The 2019 Players Championship (officially the 2019 Coral Players Championship) was a professional snooker tournament that took place from 4–10 March 2019 in Preston, Lancashire, England. It was the sixteenth ranking event of the 2018/2019 season and a part of the newly created Coral Cup.

Ronnie O'Sullivan successfully defended his 2018 title by defeating Neil Robertson 10–4 in the final. This was O'Sullivan's 35th ranking title, one away from Stephen Hendry's record of 36 ranking titles.

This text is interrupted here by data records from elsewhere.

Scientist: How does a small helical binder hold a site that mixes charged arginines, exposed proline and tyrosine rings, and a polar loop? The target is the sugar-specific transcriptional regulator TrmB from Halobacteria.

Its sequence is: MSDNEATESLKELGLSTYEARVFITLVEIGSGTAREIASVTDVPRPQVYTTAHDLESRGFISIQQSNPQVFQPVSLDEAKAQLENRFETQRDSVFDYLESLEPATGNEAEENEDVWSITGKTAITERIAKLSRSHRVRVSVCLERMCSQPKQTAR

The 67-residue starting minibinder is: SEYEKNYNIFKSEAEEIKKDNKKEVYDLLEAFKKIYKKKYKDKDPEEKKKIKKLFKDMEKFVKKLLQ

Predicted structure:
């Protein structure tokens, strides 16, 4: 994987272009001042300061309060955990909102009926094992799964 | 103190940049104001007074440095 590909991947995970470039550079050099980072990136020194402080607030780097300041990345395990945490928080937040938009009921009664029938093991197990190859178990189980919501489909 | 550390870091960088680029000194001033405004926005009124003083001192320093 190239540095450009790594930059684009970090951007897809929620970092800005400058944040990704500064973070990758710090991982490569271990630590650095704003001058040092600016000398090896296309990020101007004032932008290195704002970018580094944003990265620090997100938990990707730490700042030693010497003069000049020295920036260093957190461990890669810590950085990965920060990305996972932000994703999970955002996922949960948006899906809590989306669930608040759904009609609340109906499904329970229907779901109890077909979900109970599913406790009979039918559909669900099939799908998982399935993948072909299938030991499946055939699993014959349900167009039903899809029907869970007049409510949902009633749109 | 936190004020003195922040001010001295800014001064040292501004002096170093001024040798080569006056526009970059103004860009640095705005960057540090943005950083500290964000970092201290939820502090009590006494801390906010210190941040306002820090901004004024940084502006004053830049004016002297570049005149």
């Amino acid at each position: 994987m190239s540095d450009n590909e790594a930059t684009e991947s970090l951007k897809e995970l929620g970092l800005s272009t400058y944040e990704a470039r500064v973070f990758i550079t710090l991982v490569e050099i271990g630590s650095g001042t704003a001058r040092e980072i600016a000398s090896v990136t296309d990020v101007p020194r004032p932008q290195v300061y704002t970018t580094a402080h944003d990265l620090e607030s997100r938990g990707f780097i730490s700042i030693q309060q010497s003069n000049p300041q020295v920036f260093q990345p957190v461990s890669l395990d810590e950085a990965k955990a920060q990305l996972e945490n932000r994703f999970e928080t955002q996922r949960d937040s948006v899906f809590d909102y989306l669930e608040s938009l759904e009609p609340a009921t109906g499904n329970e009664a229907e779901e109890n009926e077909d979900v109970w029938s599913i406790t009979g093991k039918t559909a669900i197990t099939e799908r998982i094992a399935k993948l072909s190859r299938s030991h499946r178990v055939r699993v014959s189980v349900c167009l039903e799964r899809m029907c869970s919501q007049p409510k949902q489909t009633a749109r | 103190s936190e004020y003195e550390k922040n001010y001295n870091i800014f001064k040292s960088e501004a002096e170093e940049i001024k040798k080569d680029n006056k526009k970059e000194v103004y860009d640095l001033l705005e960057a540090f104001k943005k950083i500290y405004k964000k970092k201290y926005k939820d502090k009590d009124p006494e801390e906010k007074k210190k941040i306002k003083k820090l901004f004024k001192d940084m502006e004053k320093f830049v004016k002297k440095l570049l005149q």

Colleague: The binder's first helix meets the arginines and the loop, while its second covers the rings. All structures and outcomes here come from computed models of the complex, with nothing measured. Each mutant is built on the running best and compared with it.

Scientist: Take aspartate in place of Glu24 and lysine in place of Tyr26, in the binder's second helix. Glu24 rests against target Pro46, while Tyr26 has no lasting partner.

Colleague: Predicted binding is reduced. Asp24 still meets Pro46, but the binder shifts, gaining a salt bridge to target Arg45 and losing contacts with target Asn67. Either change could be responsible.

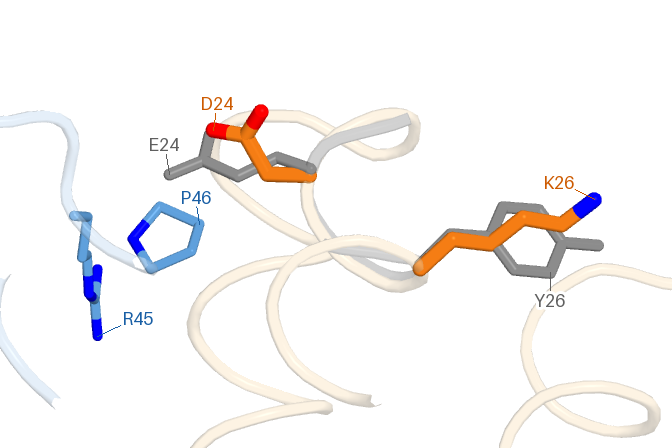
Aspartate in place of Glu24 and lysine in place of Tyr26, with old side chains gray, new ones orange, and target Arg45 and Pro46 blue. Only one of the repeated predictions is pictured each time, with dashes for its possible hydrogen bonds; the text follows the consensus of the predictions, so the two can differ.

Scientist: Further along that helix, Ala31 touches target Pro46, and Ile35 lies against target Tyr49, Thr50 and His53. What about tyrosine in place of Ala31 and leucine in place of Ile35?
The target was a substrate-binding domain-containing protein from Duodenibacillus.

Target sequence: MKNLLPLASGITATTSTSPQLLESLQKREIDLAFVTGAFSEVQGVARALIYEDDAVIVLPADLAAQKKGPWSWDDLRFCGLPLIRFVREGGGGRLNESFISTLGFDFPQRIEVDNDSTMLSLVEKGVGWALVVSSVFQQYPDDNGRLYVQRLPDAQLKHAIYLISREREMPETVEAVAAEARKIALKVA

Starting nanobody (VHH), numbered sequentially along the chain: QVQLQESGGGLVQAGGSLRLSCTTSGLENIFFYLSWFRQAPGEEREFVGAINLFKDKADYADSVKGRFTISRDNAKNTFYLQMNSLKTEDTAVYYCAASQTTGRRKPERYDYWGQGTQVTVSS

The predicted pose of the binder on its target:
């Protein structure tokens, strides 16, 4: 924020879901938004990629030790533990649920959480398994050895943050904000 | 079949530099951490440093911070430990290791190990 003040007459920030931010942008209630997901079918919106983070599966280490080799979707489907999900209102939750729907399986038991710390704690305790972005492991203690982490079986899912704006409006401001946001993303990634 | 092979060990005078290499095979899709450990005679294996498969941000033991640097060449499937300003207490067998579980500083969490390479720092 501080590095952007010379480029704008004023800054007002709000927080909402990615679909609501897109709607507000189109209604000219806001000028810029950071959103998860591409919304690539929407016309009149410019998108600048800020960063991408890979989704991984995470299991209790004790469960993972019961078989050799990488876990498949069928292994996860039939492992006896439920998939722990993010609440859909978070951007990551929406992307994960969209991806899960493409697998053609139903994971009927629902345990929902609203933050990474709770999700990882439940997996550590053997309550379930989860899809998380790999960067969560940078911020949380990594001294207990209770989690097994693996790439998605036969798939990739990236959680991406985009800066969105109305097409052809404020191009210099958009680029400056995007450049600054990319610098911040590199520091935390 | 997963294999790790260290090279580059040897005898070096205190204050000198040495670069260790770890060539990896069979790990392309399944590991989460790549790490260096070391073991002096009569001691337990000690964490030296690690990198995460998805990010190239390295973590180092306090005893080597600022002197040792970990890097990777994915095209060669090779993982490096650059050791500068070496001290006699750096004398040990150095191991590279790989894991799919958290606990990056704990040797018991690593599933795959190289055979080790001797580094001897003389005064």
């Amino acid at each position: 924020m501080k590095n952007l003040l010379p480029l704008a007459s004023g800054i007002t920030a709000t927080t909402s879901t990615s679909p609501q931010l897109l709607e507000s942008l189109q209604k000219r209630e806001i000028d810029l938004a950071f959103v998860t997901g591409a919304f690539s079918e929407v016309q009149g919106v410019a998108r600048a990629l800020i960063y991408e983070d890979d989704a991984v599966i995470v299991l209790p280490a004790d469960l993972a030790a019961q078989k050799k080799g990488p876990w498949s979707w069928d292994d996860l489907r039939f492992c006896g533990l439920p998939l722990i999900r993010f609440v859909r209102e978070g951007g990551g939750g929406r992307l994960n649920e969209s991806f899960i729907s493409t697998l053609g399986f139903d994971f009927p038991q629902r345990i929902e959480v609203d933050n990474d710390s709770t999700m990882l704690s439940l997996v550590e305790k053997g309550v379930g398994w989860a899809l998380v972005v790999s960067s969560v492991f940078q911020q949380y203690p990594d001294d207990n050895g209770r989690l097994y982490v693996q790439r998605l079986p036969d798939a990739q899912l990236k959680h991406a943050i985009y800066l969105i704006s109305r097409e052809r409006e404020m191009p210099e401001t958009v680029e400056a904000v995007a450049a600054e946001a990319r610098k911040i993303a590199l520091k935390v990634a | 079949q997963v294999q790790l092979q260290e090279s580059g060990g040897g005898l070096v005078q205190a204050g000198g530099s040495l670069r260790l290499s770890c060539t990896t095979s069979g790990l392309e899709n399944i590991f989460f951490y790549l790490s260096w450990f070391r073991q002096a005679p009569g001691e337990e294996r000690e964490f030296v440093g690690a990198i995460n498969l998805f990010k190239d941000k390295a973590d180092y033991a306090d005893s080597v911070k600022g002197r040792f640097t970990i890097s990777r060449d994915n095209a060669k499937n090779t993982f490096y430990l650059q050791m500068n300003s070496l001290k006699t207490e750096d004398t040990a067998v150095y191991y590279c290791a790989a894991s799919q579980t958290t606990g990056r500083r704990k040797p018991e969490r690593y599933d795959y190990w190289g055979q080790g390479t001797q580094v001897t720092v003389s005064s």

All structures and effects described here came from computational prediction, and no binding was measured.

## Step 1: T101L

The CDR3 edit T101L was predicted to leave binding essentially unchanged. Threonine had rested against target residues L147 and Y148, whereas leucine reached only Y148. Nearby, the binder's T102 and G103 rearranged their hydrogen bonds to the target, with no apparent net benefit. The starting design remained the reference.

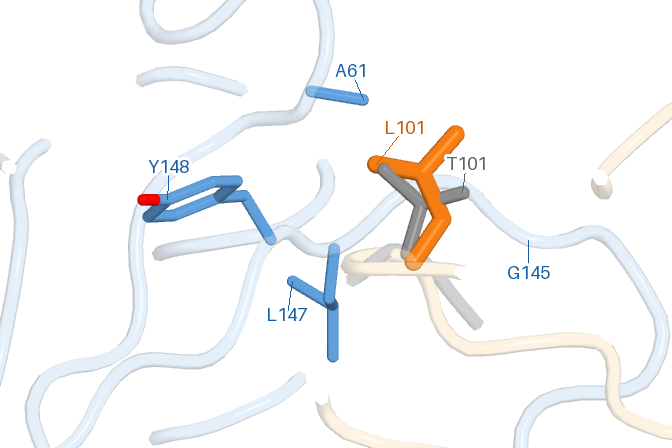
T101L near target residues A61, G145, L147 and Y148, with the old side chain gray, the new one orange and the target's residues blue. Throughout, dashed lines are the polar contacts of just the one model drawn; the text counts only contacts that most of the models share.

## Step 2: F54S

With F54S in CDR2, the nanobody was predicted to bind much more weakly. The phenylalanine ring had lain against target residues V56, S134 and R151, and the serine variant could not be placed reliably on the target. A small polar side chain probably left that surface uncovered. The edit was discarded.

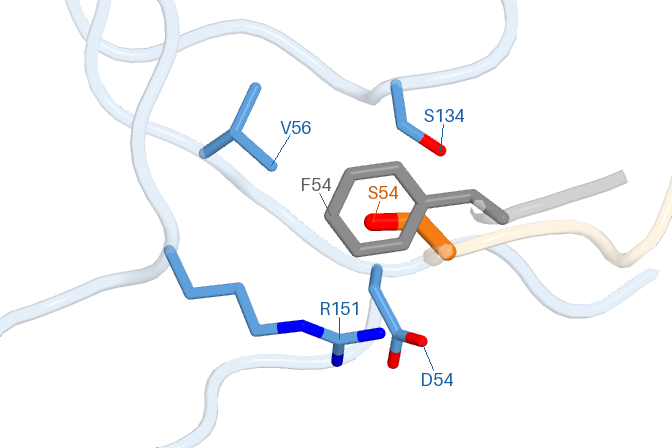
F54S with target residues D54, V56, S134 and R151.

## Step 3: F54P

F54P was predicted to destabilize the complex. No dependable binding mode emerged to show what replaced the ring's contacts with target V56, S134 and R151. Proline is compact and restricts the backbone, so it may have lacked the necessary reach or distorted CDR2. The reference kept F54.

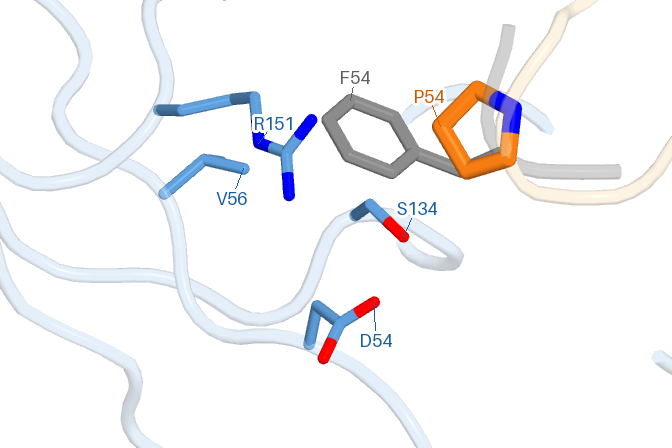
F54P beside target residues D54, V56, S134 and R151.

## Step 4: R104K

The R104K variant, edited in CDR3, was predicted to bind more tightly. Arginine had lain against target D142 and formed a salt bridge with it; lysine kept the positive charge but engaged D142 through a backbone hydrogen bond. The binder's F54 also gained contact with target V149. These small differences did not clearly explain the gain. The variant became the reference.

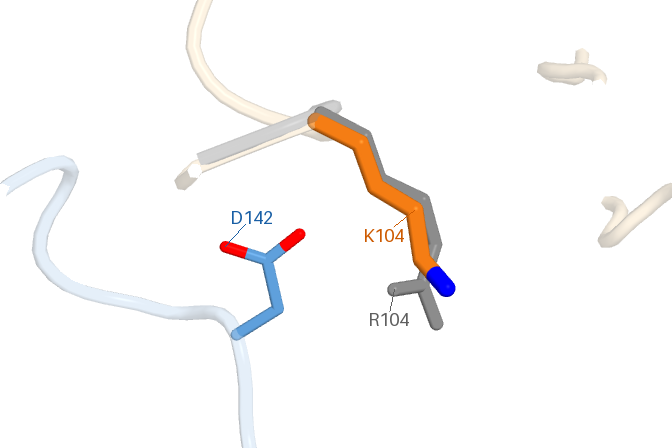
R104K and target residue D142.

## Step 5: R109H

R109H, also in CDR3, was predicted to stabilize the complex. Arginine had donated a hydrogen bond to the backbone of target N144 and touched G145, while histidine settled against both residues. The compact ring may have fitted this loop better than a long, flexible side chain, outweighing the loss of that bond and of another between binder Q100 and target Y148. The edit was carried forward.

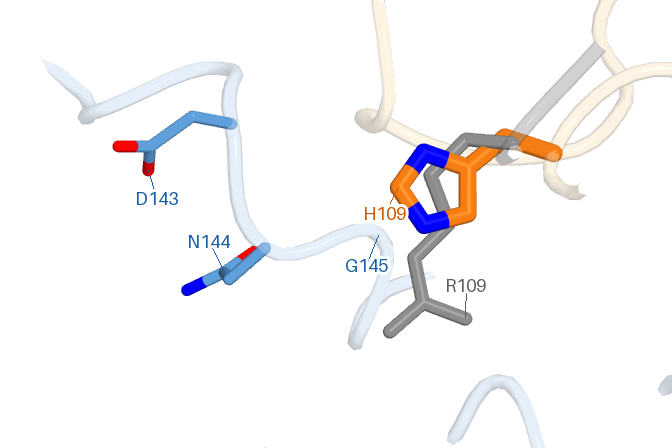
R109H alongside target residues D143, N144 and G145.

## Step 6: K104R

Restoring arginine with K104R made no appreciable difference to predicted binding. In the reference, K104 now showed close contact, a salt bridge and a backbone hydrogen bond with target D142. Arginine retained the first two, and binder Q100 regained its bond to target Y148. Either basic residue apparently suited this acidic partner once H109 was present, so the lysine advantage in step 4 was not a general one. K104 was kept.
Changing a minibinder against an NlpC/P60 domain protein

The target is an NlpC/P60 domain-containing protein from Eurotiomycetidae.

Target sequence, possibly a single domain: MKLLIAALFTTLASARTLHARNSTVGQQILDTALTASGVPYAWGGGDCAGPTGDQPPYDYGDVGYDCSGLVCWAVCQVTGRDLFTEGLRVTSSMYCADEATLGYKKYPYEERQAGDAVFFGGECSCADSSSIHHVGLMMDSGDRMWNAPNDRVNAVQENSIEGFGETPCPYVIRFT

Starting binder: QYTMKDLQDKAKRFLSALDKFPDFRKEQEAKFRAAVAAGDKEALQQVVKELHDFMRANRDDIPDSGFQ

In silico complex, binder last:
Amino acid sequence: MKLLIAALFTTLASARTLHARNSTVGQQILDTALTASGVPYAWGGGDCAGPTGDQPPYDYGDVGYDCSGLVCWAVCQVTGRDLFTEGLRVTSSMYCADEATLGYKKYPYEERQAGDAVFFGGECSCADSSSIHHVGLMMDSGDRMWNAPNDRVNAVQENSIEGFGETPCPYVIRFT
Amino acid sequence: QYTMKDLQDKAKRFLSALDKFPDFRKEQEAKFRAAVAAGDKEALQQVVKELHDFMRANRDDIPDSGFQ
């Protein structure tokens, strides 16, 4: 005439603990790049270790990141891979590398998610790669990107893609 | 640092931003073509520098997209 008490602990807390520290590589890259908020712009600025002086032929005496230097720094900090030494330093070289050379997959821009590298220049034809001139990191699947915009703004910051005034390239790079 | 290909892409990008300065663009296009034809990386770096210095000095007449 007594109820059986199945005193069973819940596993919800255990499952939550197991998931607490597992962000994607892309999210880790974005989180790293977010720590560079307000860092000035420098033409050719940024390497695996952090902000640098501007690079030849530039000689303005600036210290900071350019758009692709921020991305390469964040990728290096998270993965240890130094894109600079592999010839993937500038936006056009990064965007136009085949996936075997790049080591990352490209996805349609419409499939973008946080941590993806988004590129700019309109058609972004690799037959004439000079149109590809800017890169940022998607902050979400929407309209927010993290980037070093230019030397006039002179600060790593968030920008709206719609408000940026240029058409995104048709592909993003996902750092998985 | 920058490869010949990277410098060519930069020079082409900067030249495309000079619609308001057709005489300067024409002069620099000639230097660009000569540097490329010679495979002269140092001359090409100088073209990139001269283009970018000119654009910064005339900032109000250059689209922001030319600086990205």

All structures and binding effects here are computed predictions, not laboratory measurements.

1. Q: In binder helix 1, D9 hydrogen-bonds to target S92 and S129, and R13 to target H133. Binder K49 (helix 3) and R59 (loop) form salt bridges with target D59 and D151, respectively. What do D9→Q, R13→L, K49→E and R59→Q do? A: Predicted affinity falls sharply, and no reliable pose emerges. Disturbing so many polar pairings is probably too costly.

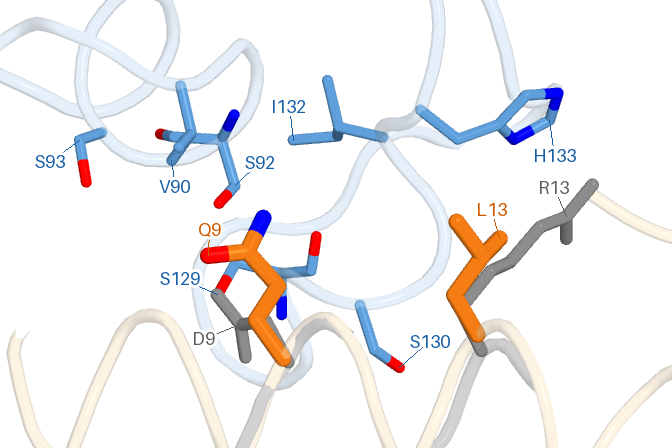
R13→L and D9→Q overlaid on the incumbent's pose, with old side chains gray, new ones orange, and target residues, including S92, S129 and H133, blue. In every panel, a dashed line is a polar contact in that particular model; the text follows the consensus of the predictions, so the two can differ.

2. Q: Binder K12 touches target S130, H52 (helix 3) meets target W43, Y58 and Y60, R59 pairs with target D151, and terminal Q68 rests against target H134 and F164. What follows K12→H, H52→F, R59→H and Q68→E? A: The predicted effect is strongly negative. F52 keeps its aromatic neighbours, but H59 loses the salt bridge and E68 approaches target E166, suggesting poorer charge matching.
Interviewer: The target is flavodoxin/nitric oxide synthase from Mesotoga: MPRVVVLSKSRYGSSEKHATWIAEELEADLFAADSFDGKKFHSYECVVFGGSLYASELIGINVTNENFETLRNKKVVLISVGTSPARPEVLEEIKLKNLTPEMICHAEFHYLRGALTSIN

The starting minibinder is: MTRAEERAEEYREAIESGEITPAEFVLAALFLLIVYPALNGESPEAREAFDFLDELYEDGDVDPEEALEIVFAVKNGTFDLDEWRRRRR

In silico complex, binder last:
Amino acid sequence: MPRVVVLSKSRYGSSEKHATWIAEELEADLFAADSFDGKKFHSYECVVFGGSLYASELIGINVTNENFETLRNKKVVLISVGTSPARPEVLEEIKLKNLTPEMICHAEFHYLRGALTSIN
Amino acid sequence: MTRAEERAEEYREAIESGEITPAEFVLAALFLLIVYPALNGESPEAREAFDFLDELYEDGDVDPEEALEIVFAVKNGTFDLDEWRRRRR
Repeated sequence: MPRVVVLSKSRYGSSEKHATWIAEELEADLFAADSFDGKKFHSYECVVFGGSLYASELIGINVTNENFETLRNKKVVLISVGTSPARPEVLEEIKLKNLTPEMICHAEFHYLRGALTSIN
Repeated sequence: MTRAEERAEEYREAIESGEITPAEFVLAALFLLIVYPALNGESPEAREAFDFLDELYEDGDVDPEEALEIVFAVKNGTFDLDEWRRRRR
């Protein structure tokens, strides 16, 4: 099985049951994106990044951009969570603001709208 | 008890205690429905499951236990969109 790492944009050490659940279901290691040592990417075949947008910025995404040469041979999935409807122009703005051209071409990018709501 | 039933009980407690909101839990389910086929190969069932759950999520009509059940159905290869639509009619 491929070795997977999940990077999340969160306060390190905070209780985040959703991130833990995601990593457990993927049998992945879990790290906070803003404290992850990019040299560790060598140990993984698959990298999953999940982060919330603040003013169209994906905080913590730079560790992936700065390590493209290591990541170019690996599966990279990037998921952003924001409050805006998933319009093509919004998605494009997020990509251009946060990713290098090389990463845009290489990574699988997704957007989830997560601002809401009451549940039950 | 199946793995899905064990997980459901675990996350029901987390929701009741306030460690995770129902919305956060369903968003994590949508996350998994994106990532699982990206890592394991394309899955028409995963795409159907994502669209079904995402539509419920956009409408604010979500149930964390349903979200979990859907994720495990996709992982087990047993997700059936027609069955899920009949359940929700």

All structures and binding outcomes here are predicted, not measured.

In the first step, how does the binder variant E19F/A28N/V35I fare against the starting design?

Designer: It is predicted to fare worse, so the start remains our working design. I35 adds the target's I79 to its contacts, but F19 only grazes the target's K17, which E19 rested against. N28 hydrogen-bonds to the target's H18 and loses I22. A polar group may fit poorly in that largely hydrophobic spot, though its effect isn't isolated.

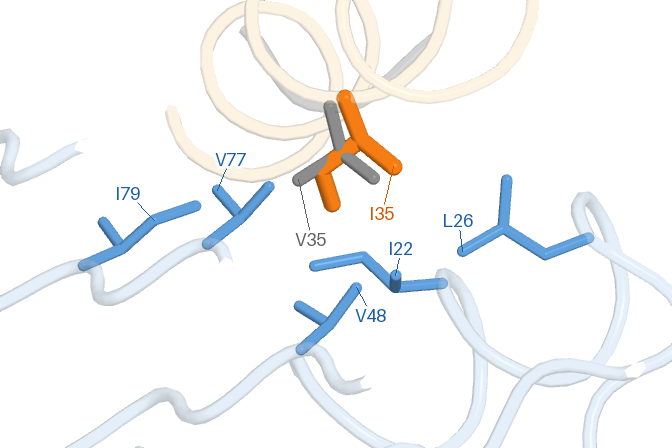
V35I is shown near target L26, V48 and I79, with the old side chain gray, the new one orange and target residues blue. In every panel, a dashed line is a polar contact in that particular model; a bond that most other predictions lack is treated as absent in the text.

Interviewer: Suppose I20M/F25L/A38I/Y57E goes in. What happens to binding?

O'Sullivan made 3 centuries during the final, including one in the final match-winning frame; this was his 1,000th century break in competitive play, becoming the first player ever to reach that mark.

==Prize fund==
The breakdown of prize money for this year is shown below:

- Winner: £125,000
- Runner-up: £50,000
- Semi-final: £30,000
- Quarter-final: £15,000
- Last 16: £10,000

- Highest break: £5,000
- Total: £380,000

The "rolling 147 prize" for a maximum break: £5,000

==Seeding list==
The seedings were conducted on the basis of the one-year ranking list up to and including the 2019 Snooker Shoot Out.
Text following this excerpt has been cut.